> WORK REQUEST
Transcribe only the lines between the first line of the records and the line containing "Computed backbone of", inclusive, exactly as written.

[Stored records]
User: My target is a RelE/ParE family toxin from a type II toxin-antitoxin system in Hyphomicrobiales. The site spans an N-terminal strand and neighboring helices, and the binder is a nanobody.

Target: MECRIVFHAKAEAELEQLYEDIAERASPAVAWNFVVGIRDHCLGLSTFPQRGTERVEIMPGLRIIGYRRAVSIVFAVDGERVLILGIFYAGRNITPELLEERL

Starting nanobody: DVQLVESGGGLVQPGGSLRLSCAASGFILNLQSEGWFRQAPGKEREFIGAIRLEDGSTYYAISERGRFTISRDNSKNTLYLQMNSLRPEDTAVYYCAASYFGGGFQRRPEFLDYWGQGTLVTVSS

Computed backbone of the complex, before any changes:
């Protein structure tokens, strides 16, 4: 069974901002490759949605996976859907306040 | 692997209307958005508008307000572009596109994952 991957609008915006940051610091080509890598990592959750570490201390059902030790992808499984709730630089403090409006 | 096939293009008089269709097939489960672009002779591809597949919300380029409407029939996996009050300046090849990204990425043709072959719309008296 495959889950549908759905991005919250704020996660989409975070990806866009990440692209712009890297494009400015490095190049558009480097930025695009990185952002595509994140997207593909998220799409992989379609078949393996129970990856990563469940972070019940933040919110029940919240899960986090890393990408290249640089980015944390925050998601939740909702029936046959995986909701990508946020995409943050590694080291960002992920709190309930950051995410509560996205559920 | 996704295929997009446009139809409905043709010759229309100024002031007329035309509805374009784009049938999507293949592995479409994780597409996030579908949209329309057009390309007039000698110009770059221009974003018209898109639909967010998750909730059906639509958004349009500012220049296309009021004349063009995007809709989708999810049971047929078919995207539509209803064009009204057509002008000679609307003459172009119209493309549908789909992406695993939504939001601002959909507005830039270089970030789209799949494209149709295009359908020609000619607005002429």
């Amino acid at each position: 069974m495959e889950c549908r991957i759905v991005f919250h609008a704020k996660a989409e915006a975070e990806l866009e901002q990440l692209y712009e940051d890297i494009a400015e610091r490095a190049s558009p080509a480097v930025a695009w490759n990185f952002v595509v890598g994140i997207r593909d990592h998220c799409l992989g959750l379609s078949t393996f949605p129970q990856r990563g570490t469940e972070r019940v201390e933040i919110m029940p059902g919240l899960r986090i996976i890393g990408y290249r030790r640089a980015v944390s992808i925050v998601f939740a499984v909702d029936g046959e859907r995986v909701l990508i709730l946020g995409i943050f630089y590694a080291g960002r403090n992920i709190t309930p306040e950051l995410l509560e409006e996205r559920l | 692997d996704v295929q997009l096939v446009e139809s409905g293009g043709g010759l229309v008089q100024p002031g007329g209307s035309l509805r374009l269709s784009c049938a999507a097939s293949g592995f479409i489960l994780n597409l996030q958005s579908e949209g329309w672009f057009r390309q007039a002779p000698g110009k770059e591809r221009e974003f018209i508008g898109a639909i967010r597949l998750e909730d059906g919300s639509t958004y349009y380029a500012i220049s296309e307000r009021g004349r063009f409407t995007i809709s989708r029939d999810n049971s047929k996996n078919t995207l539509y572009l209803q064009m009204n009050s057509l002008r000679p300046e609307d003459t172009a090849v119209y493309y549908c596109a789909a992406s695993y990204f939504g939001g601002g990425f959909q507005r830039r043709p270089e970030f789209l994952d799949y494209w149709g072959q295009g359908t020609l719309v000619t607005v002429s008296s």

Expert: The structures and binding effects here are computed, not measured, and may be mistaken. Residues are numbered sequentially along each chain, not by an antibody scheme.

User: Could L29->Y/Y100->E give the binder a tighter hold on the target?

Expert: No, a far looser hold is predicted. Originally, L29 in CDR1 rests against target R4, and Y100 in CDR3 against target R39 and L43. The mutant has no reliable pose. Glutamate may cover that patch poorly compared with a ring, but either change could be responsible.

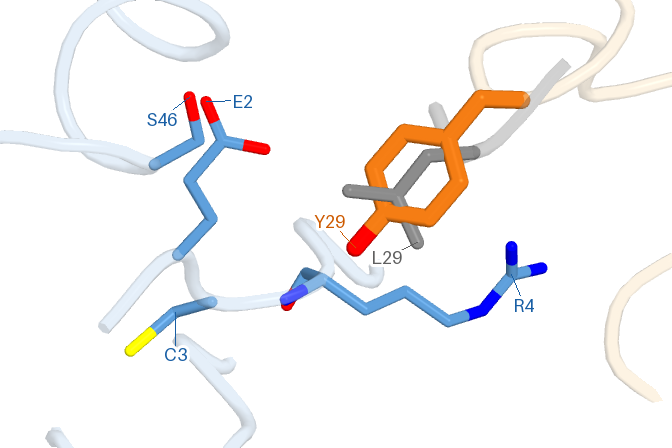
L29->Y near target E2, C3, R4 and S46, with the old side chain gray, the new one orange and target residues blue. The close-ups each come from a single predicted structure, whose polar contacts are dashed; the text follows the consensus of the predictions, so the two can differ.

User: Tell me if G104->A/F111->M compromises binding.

> ANSWER SECTION
User: My target is a RelE/ParE family toxin from a type II toxin-antitoxin system in Hyphomicrobiales. The site spans an N-terminal strand and neighboring helices, and the binder is a nanobody.

Target: MECRIVFHAKAEAELEQLYEDIAERASPAVAWNFVVGIRDHCLGLSTFPQRGTERVEIMPGLRIIGYRRAVSIVFAVDGERVLILGIFYAGRNITPELLEERL

Starting nanobody: DVQLVESGGGLVQPGGSLRLSCAASGFILNLQSEGWFRQAPGKEREFIGAIRLEDGSTYYAISERGRFTISRDNSKNTLYLQMNSLRPEDTAVYYCAASYFGGGFQRRPEFLDYWGQGTLVTVSS

Computed backbone of the complex, before any changes:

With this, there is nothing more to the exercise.